═════ Records for this task ═════

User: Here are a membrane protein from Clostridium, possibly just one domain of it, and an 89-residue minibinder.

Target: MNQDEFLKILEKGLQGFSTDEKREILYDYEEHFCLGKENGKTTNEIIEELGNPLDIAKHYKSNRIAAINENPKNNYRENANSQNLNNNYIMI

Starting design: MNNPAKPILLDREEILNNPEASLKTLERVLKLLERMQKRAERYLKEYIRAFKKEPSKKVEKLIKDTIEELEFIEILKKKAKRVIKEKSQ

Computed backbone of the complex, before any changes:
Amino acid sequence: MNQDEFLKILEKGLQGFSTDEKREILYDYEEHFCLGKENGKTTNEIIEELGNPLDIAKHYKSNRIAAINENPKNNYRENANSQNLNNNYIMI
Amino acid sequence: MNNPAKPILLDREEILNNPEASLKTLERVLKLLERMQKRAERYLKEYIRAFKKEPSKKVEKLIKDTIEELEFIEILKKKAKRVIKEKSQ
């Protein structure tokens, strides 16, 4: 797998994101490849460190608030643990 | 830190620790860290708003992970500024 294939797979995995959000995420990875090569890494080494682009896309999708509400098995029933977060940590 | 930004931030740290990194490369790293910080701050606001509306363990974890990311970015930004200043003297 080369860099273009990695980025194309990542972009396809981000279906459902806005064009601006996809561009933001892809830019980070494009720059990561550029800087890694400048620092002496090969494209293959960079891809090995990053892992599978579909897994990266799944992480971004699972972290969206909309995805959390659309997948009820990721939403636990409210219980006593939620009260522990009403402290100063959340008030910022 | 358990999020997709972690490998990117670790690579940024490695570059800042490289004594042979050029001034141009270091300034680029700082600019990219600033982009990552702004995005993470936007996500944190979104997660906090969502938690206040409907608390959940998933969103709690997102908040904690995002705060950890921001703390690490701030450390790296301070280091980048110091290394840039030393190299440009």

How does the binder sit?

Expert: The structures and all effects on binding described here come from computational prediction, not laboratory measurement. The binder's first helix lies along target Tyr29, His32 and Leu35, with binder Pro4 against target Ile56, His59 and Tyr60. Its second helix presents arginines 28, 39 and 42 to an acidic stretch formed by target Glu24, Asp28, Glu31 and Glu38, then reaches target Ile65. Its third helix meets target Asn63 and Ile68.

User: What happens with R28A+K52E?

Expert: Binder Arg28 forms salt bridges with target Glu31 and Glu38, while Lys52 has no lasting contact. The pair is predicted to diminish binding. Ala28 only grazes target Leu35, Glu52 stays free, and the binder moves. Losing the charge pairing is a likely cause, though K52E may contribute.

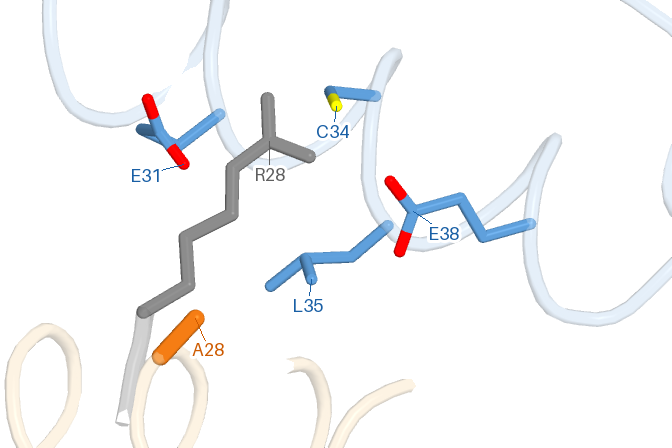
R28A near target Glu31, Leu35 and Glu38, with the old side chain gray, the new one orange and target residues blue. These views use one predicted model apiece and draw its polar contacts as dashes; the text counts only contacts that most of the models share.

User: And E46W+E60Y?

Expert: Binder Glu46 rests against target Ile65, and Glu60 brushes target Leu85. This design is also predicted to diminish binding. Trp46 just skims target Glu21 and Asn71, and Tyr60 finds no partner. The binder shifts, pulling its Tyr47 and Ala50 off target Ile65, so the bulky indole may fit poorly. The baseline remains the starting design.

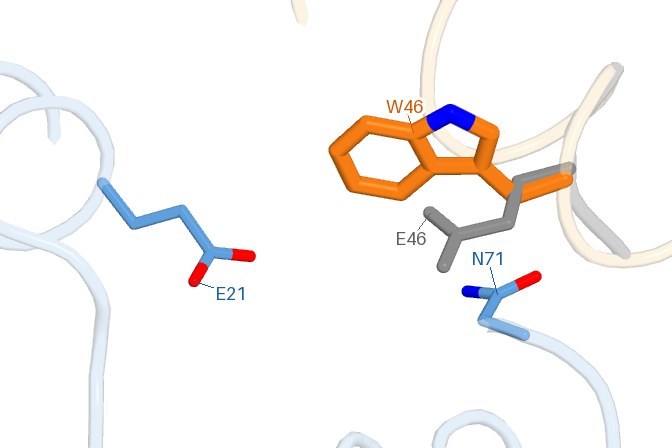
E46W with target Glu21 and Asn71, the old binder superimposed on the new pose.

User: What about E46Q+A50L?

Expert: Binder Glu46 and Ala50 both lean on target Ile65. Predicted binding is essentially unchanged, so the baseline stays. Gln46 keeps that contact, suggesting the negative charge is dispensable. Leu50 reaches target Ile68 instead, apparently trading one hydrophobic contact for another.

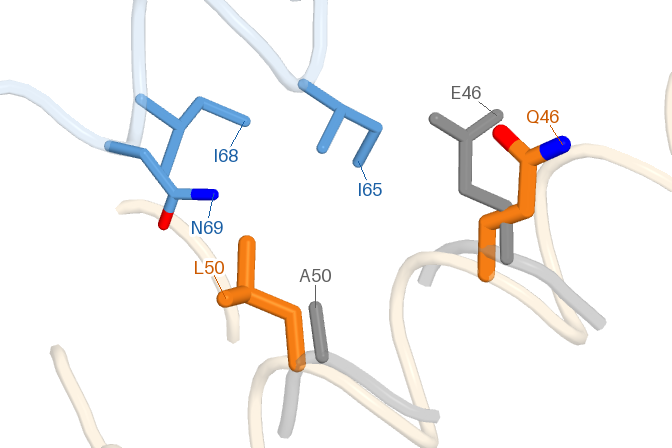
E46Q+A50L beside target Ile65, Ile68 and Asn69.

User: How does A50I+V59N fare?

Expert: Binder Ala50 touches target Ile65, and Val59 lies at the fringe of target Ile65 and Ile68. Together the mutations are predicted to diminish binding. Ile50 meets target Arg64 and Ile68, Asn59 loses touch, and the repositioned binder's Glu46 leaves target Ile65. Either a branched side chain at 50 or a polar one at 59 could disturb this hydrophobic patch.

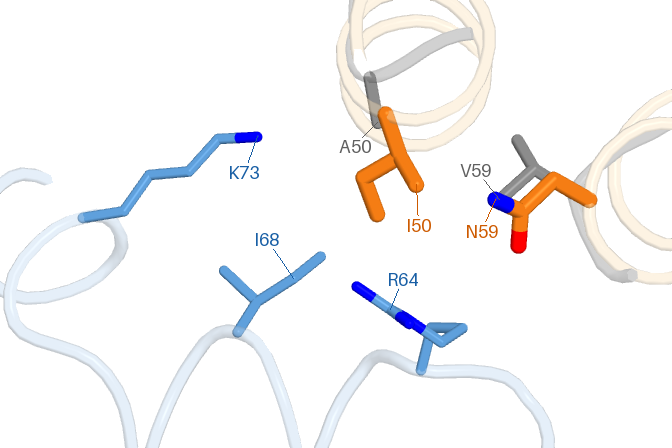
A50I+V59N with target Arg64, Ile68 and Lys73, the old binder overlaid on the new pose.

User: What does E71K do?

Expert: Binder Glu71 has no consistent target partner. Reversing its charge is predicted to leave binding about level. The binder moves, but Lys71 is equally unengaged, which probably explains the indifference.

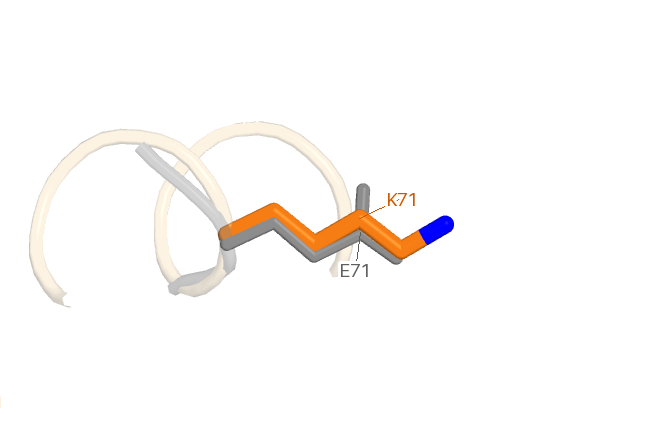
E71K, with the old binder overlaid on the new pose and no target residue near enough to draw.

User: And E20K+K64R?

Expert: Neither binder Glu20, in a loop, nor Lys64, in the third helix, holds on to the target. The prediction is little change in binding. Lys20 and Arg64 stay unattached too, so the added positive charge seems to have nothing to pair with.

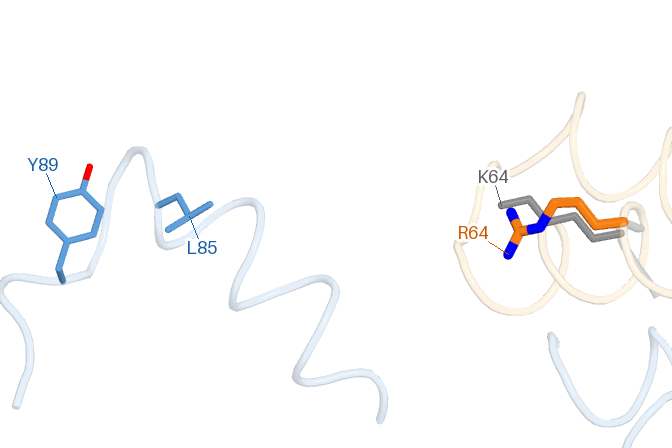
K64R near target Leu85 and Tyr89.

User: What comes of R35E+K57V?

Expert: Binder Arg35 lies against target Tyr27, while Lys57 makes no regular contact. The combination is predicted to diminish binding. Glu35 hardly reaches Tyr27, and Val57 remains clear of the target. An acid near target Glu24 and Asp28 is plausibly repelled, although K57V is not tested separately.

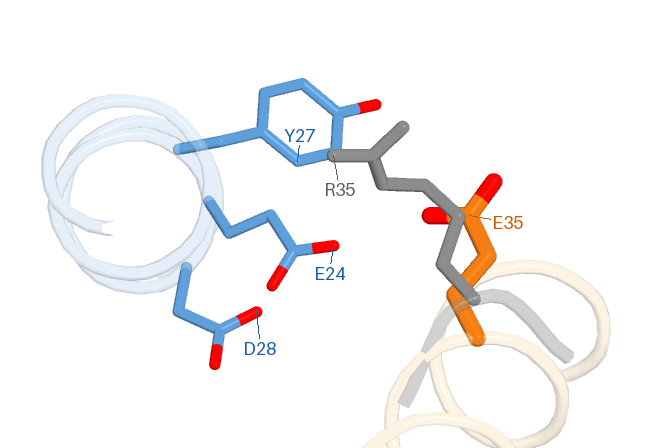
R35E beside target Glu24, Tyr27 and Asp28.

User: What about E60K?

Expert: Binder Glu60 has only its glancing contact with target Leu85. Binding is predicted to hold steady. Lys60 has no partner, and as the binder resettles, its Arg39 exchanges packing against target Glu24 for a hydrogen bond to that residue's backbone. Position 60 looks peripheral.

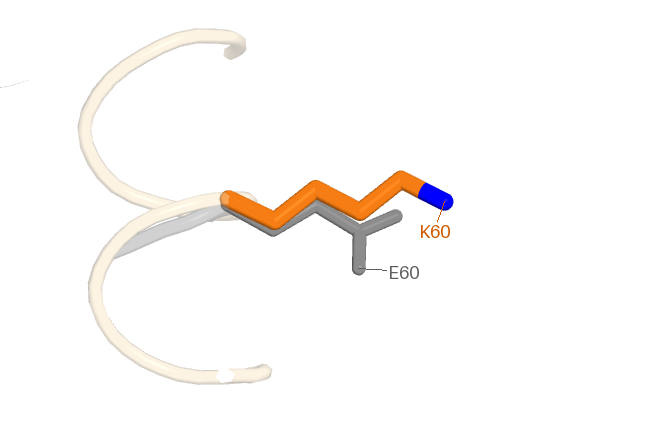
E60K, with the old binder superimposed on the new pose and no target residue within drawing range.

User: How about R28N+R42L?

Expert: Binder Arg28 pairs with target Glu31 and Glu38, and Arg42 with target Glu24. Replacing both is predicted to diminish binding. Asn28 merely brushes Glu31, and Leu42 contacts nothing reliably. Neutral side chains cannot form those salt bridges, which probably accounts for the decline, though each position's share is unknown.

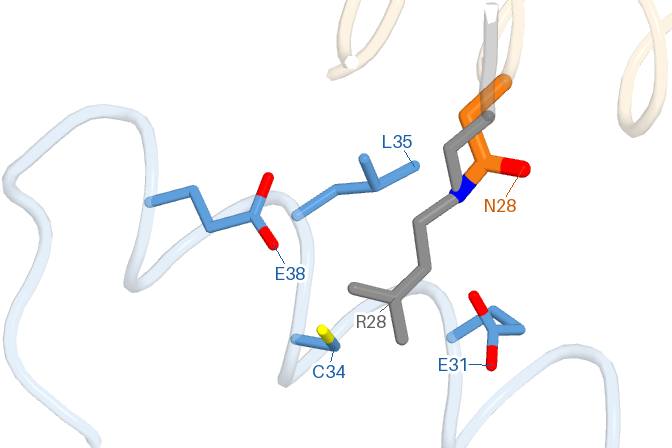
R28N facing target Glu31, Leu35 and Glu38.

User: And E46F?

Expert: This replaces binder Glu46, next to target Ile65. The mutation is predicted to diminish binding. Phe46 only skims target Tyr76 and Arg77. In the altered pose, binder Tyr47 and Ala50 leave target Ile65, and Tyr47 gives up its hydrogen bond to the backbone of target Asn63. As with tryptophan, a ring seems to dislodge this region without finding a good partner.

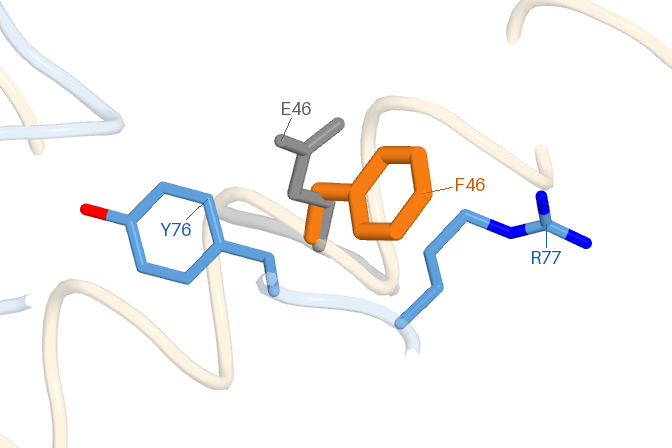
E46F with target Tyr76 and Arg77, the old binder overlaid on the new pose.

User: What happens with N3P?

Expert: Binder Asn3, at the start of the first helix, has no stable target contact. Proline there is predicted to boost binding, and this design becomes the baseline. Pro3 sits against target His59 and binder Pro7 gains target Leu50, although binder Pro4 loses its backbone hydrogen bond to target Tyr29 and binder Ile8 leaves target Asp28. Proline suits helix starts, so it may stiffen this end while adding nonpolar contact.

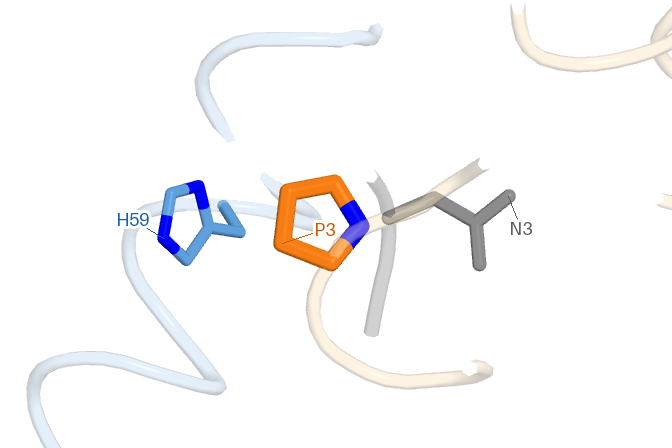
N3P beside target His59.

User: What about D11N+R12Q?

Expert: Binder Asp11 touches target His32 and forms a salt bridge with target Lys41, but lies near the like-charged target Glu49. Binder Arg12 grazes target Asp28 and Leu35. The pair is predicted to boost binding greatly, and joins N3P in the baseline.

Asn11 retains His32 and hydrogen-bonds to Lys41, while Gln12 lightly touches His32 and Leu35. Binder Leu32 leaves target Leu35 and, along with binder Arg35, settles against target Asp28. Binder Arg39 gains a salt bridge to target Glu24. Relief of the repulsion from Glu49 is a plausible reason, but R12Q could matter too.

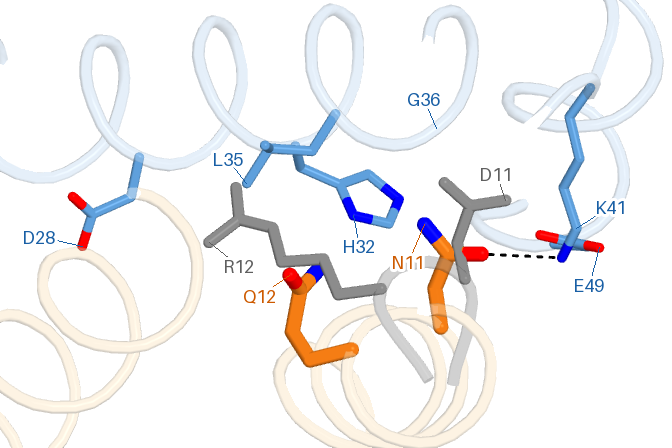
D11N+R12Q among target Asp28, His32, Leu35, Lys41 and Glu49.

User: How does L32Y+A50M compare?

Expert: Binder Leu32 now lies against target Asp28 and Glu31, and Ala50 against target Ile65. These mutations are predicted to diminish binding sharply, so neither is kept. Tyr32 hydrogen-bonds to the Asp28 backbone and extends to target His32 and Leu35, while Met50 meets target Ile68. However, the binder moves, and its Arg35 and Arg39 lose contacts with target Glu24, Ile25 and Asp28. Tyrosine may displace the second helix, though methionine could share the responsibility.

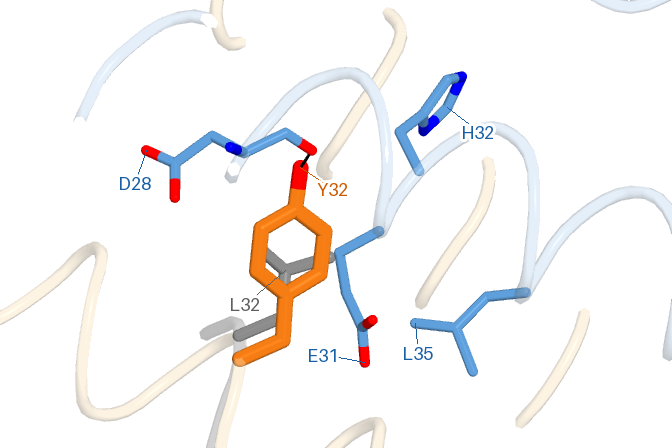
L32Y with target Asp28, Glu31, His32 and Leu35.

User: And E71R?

═════

** Directions **
The answer must be a single number: how many lines in the data contain the string "touches"?

** Task response **
3